I dreaded dipping into that world, about which I knew nothing. But as a now existentially single mother who’d do anything for her bereaved boy, I asked around until I found someone who could tell me how and when to sign him up.
At the first practice, when the coaches told everyone to pair off, no one picked Davey. The boys somehow figured out that he’d never played. Finally, one coach assigned his kid to toss with mine. After about five minutes, the boy sneered: “You suck. I’m gonna throw with a kid who can actually catch.”
Davey looked forlorn. My thoughts, in some random order, were, I hate that kid, I hate this, this doesn’t matter, this is not who we are, we are out of here.
Except that Davey insisted on going to the second practice.
Since then, my ideas about how to raise him have evolved. Or devolved. In the beginning, I was obsessed with creating my idea of the perfect male. If I brought him up to be in touch with his grief and more generally his emotions, to be politically liberal but not knee-jerk, to be an effortlessly straight-A student, to be talented on the piano, familiar with the American Songbook, the Stones versus the Beatles, I would have undone the cataclysm of the death of his father. I’d have raised him to be like his father.

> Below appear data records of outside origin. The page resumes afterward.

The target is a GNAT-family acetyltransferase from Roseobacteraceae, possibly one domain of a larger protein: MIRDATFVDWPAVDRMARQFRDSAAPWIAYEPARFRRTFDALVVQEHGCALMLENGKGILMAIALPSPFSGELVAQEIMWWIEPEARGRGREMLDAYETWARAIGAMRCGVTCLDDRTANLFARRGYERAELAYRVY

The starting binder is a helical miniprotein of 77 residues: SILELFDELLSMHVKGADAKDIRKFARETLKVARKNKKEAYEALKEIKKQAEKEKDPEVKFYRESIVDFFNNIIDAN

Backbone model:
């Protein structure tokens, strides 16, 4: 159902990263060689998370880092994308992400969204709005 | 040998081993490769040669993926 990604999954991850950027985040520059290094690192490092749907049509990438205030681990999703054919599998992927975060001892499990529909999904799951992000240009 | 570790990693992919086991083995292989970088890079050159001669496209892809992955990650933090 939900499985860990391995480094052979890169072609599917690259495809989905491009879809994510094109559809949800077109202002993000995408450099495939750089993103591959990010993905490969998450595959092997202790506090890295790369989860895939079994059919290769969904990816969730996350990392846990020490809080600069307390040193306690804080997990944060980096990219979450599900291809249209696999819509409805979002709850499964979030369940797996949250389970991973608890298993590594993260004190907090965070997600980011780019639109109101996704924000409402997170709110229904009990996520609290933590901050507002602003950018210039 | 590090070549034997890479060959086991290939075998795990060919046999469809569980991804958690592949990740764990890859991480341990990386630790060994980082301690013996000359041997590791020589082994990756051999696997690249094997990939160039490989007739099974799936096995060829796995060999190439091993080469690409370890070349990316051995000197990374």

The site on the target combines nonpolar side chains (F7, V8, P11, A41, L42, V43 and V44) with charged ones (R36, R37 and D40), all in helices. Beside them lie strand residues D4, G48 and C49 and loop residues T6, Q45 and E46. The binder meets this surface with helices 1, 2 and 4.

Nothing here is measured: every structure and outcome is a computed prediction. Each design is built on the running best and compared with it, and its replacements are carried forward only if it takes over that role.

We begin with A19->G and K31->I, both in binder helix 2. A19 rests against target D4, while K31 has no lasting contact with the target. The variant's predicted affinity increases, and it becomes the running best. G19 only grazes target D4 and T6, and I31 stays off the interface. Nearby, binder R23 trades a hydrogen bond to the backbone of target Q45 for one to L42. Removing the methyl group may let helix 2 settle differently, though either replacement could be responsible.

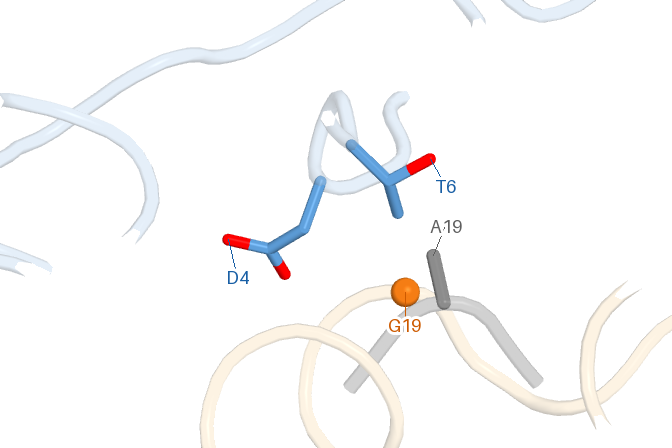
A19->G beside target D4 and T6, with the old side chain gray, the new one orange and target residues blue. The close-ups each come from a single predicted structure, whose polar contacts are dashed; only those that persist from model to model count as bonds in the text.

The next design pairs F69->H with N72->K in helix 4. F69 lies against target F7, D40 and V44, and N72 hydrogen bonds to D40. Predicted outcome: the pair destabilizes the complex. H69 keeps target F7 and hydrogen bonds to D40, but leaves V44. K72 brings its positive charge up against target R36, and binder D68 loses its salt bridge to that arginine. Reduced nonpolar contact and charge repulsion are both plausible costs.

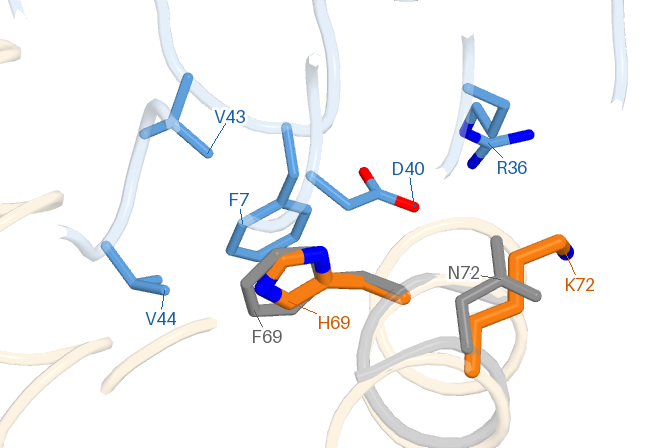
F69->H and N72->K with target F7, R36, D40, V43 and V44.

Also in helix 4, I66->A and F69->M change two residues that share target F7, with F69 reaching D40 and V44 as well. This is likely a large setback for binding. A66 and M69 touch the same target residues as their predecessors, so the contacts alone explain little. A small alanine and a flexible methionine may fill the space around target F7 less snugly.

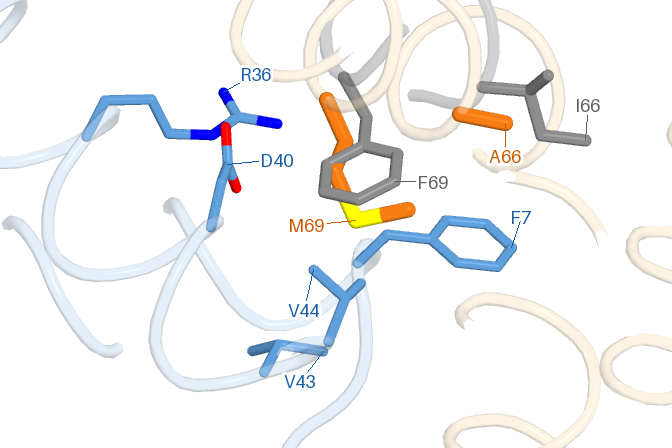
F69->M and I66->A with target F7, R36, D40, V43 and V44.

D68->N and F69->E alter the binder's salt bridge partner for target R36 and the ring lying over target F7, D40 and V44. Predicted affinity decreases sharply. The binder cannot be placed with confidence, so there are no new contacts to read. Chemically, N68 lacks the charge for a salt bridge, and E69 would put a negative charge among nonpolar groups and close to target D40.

What would Peter have done? There was no way he’d have done what Davey and I began doing: having catches in the street, hitting balls off a tee in the yard, finding a batting coach to work with him. I sat on dented aluminum stands in worn-out fields for hours and hours, a stranger in a strange land of dads and male athletic rituals. I watched the fathers, grimacing when their boys made errors but whooping with real joy when they did something well. I noticed that the boys beamed when their fathers were pleased, yet hardly acknowledged their mothers. There was a crustiness developing among them. They roared for one another. They cursed, when they could get away with it. They began butt-patting and crotch-adjusting. They reveled in the dirt-caked Gatorades and rutted infield and the team dinners. Many of the boys could’ve left the team to play elsewhere, but four years later, most of them are still on it. It’s their country of men.
I now know that my kid sensed what he needed. As his father was growing weaker, Davey needed to feel strong. As he was losing Peter, Davey determinedly pursued a path that Peter never could. Tough jocks were what was required, not a mother’s smoothing and curating, and the jocks came through for him in ways grand and subtle. One shockingly pleasing day, Davey hit a walk-off grand slam. This triggered a boy bacchanal as his teammates mobbed him at home plate. One of his coaches, phoning in from a family vacation, cried.
When Davey was hit in the face by a pitch a year and a half ago — blood gurgling from the places where his teeth had been knocked loose — I was restrained by other parents from running onto the field. After what seemed an eternity, the coaches brought him to me in the stands. They were concerned and gruff, fatherly and nonchalant. Davey, his uniform stained in blood, looked happy.
*A version of this article appears in the March 5, 2018 issue of New York Magazine.